After 3 months, 46 children (37%) in the hypnotherapy CD group were considered to have been treated successfully compared with 62 children (50%) in the in-office hypnotherapy group. Success rates improved over time. At 6 months, 64 children (51%) in the hypnotherapy CD group and 81 children (65%) in the in-office hypnotherapy group met the criteria for treatment success. At 12 months, 78 children (62%) in the hypnotherapy CD group achieved treatment success vs 88 (71%) in the in-office hypnotherapy group. Directly after treatment, 83% of children in the in-office hypnotherapy group described their relief as adequate compared with 70% in the hypnotherapy CD group. At 1 year, the percentages of satisfied children increased to 87% in the in-office and 76% in the CD group. No correlation between probability of treatment success and age, diagnosis, expectations of the child or parents, or hypnotic susceptibility in either cohort was found. Depression and anxiety at baseline had no effect on hypnotherapy success.

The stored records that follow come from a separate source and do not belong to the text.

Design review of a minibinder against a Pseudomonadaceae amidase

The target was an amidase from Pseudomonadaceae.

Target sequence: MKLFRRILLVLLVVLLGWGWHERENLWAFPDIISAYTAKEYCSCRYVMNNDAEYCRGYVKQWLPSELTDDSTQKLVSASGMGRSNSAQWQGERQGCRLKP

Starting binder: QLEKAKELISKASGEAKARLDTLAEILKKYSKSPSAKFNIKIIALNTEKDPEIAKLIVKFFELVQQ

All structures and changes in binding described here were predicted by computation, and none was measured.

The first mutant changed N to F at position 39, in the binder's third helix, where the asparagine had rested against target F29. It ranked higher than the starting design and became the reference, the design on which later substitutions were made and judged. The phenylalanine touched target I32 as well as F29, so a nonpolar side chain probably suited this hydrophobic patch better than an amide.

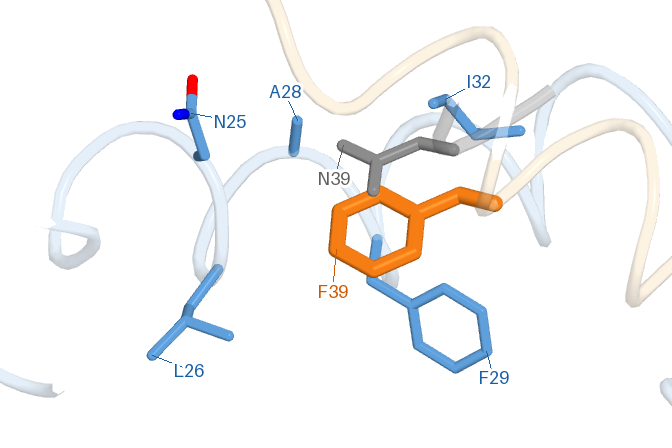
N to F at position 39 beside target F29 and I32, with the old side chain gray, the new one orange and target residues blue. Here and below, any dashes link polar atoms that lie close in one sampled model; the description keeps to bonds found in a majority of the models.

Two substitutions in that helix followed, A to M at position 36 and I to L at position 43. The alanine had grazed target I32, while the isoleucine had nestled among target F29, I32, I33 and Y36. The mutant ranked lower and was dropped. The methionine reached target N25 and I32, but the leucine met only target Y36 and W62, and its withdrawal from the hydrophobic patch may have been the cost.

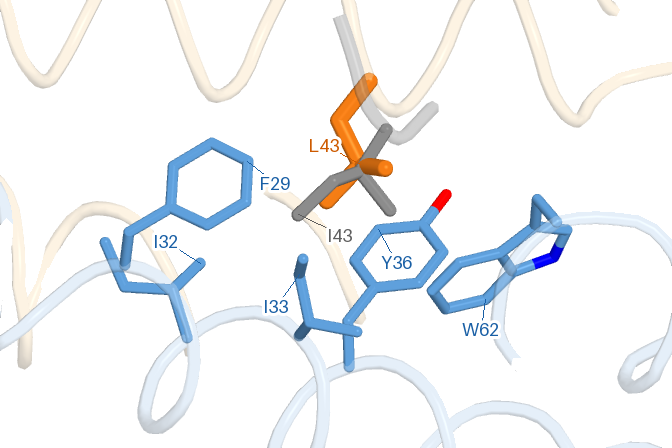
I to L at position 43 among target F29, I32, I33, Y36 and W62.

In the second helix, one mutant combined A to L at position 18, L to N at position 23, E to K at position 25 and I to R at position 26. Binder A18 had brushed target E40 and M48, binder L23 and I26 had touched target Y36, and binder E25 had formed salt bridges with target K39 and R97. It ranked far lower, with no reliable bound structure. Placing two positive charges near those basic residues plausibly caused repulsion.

Although a greater proportion of children in the in-office group achieved treatment success or were satisfied with their outcomes, analyses showed the CD program was noninferior. “This study confirms earlier findings that [hypnotherapy] is highly valuable in treating children with IBS or FAP [syndrome],” the researchers wrote, and recommended hypnotherapy be incorporated into national guidelines for treatment of pediatric IBS or FAP. They suggested home-based hypnotherapy could improve access for children and suggested using a smartphone or tablet application instead of a CD.
Summary and Clinical Applicability
Gut-directed hypnotherapy can provide long-term improvement in the frequency and intensity of pain in children with IBS or FAP. Self-administered hypnotherapy at home is an effective alternative to in-office hypnotherapy and may allow earlier treatment. The authors recommend clinical practice guidelines for IBS and FAP incorporate hypnotherapy.
It is possible that attitudes about hypnosis may influence outcomes, although the study found little evidence of expectancy bias. In addition, the natural course of the patient’s illness may have affected treatment success. The nature of the interventions prevented masking, which may be another limitation.
- Rutten JMTM, Vlieger AM, Frankenhuis C, et al. Home-based hypnotherapy self-exercises vs individual hypnotherapy with a therapist for treatment of pediatric irritable bowel syndrome, functional abdominal pain, or functional abdominal pain syndrome: a randomized clinical trial. JAMA Pediatr. 2017;171(5):470-477.
- Korterink JJ, Diederen K, Benninga MA, Tabbers MM. Epidemiology of pediatric functional abdominal pain disorders: a meta-analysis. PLoS ONE. 2015;10(5):e0126982.
- Gulewitsch MD, Müller J, Hautzinger M, Schlarb AA. Brief hypnotherapeutic-behavioral intervention for functional abdominal pain and irritable bowel syndrome in childhood: a randomized controlled trial. Eur J Pediatr. 2013;172(8):1043-1051.
- Rutten JMTM, Vlieger AM, Frankenhuis C, et al. Gut-directed hypnotherapy in children with irritable bowel syndrome or functional abdominal pain (syndrome): a randomized controlled trial on self exercises at home using CD versus individual therapy by qualified therapists. BMC Pediatr. 2014;14:1140.